Records from a data source
>>>

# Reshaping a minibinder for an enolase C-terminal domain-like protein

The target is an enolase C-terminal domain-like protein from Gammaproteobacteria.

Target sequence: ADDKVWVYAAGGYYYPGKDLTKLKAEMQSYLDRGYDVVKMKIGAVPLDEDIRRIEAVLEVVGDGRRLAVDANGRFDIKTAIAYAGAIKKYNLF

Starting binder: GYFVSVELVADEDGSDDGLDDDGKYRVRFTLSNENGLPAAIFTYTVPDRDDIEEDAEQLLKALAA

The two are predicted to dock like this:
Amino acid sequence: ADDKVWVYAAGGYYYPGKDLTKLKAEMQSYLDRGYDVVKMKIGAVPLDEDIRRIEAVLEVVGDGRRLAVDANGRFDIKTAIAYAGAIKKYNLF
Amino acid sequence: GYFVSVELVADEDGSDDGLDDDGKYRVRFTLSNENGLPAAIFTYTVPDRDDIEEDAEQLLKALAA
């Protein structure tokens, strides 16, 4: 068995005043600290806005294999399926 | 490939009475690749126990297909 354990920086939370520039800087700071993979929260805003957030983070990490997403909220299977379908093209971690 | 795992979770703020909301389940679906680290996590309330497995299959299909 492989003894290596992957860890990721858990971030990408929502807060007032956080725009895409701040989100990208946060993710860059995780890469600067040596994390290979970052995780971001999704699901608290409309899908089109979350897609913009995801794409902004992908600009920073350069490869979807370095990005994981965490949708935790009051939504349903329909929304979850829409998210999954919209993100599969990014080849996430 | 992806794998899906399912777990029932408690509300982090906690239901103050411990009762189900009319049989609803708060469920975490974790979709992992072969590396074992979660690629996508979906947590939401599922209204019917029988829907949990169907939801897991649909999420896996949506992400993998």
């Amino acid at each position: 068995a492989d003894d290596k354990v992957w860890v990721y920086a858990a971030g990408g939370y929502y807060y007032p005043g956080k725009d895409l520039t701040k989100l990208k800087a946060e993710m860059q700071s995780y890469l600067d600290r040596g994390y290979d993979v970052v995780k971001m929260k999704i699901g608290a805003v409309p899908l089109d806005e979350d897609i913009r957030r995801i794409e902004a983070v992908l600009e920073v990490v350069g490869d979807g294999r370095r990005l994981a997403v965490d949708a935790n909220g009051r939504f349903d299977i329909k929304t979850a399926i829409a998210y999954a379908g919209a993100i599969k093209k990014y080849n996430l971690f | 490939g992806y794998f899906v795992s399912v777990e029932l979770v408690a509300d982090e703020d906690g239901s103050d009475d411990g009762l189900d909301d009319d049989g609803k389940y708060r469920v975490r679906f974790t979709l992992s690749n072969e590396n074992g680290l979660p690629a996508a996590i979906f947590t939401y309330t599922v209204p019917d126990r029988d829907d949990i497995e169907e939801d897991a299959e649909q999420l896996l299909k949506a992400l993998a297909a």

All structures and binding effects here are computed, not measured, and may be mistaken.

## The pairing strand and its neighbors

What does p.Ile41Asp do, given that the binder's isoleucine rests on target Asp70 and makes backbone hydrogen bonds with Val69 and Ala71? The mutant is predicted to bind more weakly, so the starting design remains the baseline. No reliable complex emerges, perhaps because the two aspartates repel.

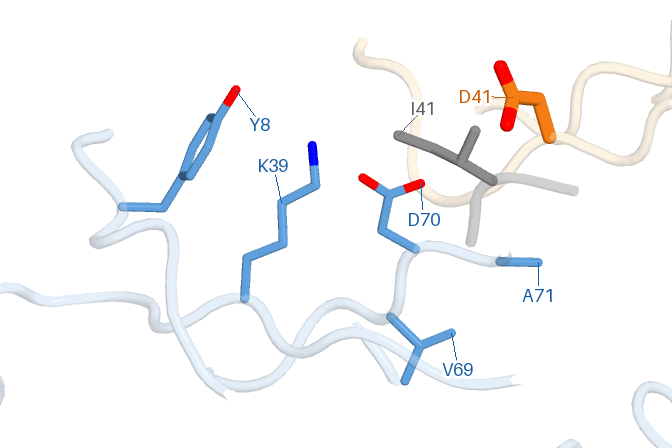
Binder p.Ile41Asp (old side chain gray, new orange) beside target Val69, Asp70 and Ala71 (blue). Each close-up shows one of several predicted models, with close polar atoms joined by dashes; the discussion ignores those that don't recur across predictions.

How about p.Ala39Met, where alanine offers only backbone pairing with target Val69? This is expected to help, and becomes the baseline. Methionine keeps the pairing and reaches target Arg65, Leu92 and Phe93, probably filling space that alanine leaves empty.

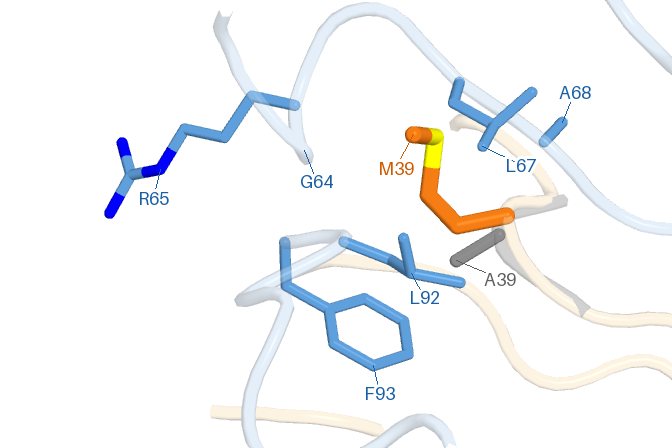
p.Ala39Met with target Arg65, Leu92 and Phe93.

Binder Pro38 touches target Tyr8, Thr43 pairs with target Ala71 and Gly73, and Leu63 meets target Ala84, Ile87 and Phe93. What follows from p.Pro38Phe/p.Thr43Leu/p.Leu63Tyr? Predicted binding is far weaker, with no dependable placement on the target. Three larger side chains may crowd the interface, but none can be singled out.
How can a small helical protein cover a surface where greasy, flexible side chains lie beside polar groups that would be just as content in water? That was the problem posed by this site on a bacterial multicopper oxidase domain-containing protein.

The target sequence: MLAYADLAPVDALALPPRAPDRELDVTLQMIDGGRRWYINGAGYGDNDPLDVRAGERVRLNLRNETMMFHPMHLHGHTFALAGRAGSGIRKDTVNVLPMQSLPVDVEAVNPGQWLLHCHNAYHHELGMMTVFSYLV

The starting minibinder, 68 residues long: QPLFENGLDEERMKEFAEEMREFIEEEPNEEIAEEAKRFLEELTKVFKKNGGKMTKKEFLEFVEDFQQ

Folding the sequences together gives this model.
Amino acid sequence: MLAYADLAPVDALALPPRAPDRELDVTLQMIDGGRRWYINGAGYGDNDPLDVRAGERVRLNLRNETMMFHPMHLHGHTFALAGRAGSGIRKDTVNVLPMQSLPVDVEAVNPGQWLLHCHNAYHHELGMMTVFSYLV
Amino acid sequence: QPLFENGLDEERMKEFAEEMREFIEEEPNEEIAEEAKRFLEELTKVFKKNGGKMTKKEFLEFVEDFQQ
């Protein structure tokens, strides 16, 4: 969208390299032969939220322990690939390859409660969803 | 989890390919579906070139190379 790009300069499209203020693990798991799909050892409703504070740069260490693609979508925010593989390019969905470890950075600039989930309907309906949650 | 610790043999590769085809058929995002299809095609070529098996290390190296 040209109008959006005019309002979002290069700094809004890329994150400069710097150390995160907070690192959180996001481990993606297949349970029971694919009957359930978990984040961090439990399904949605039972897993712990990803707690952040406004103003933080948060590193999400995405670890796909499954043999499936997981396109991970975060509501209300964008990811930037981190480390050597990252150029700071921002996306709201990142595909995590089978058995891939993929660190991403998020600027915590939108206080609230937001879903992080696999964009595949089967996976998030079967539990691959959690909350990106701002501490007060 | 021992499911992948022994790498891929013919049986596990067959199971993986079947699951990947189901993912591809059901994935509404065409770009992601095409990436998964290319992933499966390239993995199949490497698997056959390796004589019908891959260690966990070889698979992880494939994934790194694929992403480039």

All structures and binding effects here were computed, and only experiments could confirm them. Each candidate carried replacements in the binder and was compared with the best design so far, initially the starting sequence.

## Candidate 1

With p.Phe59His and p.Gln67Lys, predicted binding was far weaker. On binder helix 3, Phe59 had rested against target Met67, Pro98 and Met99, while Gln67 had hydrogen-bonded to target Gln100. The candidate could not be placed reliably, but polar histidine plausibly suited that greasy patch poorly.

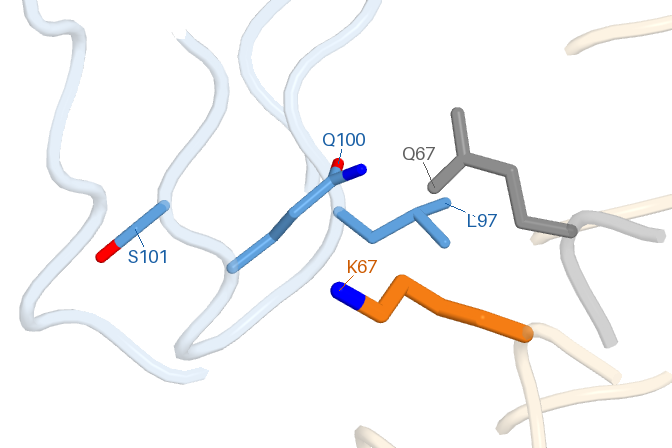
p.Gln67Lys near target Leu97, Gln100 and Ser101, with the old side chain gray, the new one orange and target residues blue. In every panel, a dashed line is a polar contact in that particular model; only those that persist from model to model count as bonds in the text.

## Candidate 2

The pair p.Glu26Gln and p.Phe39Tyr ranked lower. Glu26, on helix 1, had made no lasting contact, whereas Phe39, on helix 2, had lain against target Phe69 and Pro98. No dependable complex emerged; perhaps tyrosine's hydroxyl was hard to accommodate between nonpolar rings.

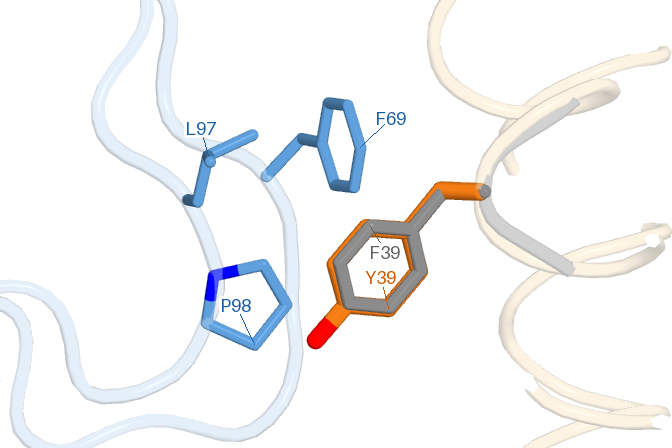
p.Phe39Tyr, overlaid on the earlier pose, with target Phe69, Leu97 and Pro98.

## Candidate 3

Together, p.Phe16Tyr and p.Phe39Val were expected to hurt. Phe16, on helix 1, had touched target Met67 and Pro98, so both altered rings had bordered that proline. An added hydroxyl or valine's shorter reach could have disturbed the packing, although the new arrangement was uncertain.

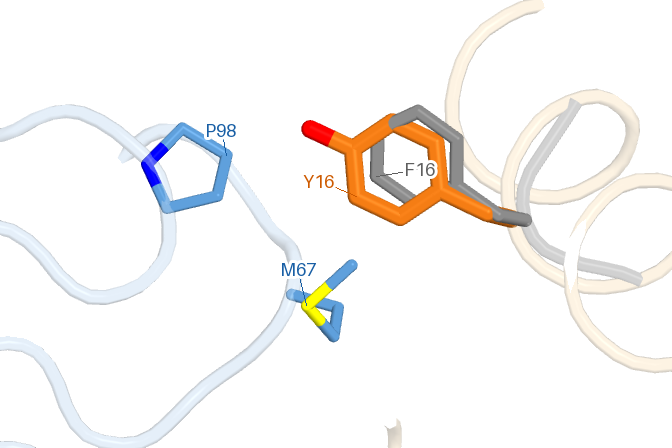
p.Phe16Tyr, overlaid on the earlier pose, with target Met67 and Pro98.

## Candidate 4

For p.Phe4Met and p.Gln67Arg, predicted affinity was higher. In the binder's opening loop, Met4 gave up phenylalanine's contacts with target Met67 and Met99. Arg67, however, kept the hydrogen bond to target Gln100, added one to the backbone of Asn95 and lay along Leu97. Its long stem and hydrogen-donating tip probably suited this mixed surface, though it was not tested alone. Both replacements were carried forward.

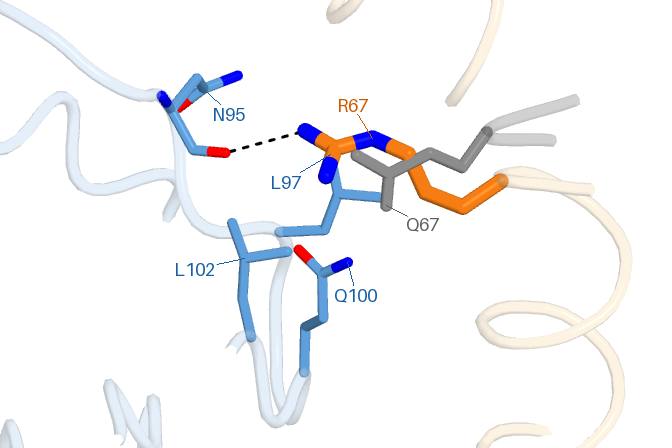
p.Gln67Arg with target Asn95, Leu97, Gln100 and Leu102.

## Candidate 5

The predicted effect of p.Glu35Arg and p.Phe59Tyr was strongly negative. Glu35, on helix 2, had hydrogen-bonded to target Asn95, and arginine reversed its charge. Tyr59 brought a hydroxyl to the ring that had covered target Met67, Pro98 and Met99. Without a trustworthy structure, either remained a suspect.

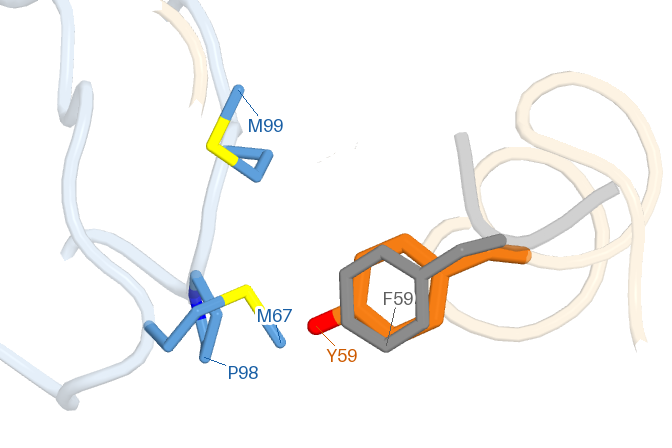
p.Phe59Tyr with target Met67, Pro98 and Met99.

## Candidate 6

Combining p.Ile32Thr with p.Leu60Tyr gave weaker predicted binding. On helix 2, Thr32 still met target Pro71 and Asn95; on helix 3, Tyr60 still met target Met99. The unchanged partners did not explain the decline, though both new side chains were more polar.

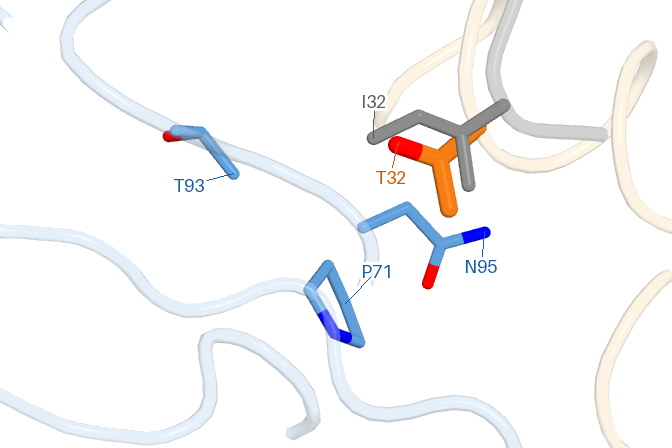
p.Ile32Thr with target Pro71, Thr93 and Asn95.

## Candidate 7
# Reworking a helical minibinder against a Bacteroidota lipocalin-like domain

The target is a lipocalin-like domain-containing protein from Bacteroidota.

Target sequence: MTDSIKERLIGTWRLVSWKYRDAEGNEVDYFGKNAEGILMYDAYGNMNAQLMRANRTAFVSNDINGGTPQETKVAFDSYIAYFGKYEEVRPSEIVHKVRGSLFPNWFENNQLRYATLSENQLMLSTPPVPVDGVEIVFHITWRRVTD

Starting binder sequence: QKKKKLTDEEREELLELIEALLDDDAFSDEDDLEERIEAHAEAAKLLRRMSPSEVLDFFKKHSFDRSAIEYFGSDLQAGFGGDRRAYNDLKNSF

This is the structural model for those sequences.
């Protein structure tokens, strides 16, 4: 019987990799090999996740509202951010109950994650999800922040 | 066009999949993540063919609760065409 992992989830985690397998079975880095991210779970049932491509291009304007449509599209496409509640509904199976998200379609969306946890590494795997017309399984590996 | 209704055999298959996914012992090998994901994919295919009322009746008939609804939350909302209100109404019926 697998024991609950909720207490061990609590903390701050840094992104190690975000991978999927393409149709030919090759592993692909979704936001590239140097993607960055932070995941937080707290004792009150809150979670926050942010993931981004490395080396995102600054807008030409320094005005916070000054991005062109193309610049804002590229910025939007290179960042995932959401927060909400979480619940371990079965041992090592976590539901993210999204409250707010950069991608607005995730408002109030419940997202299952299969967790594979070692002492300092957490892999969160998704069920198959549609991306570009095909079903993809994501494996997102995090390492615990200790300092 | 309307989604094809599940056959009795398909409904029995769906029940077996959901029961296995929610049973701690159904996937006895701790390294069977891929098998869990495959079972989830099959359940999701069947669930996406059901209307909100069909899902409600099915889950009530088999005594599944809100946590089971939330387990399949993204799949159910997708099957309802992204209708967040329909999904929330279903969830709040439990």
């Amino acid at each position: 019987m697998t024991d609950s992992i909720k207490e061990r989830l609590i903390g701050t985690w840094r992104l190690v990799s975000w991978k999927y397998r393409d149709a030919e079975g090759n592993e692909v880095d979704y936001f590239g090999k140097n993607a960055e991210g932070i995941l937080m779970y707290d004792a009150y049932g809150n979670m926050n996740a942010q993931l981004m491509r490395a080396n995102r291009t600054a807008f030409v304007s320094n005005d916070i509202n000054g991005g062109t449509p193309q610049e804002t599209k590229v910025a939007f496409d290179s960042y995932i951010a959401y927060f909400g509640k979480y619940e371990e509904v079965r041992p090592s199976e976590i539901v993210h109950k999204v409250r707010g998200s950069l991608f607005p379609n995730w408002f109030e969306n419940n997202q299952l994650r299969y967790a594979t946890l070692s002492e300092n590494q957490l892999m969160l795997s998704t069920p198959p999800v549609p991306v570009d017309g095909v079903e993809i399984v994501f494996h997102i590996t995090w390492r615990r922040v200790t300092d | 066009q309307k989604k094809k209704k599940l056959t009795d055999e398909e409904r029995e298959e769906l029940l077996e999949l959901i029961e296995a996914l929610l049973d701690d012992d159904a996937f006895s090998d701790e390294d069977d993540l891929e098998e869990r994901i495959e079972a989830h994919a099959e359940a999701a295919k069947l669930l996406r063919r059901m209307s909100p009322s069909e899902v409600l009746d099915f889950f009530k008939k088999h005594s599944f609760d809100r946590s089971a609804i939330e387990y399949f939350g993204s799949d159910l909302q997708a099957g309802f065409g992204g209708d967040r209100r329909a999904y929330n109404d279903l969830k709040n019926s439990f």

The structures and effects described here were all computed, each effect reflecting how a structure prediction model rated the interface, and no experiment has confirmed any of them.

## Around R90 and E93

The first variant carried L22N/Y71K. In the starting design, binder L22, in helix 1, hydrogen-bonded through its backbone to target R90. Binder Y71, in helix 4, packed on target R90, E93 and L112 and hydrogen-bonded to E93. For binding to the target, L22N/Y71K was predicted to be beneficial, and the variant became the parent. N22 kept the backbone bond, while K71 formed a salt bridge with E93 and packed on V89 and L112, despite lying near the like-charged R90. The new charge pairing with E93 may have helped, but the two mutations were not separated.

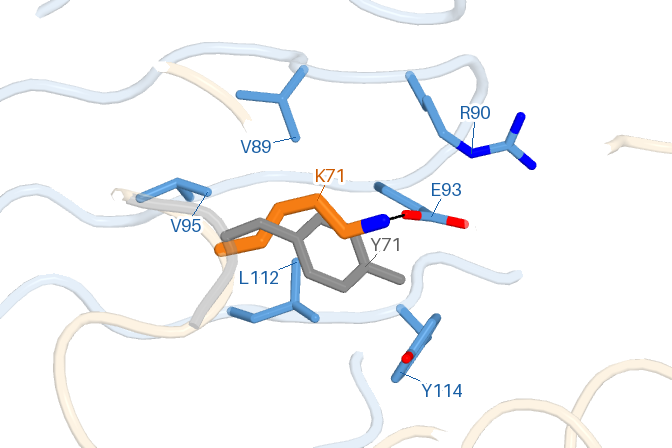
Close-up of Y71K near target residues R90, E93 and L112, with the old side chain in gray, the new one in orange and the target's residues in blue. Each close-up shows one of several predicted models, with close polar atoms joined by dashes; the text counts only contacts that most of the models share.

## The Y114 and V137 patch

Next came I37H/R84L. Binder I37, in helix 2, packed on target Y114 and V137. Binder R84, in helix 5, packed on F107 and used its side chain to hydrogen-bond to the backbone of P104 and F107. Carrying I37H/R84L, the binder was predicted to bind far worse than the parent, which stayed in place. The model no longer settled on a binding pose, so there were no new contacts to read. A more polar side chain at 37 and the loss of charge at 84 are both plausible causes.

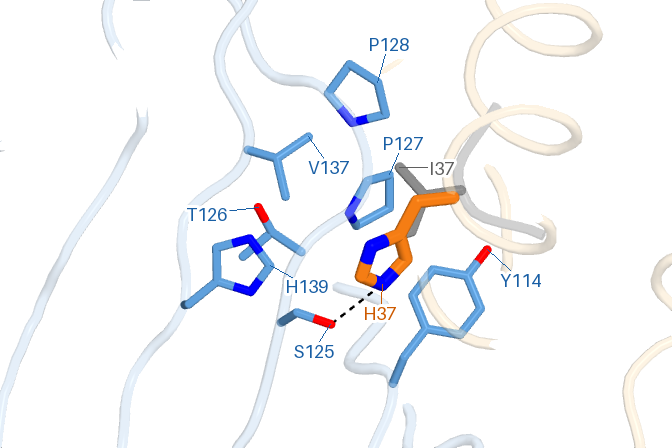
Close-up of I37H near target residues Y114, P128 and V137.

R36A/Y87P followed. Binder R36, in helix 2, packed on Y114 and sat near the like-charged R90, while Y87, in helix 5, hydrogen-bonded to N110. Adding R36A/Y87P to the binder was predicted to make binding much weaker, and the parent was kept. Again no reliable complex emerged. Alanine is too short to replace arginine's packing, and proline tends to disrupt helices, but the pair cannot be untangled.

<<<

WHAT THE TASK ASKS: All that is wanted is a faithful reproduction of the line above with "## Candidate 2", the line with "The pair p.Glu26Gln", and every line in between.

SOLUTION BELOW:
## Candidate 2

The pair p.Glu26Gln and p.Phe39Tyr ranked lower. Glu26, on helix 1, had made no lasting contact, whereas Phe39, on helix 2, had lain against target Phe69 and Pro98. No dependable complex emerged; perhaps tyrosine's hydroxyl was hard to accommodate between nonpolar rings.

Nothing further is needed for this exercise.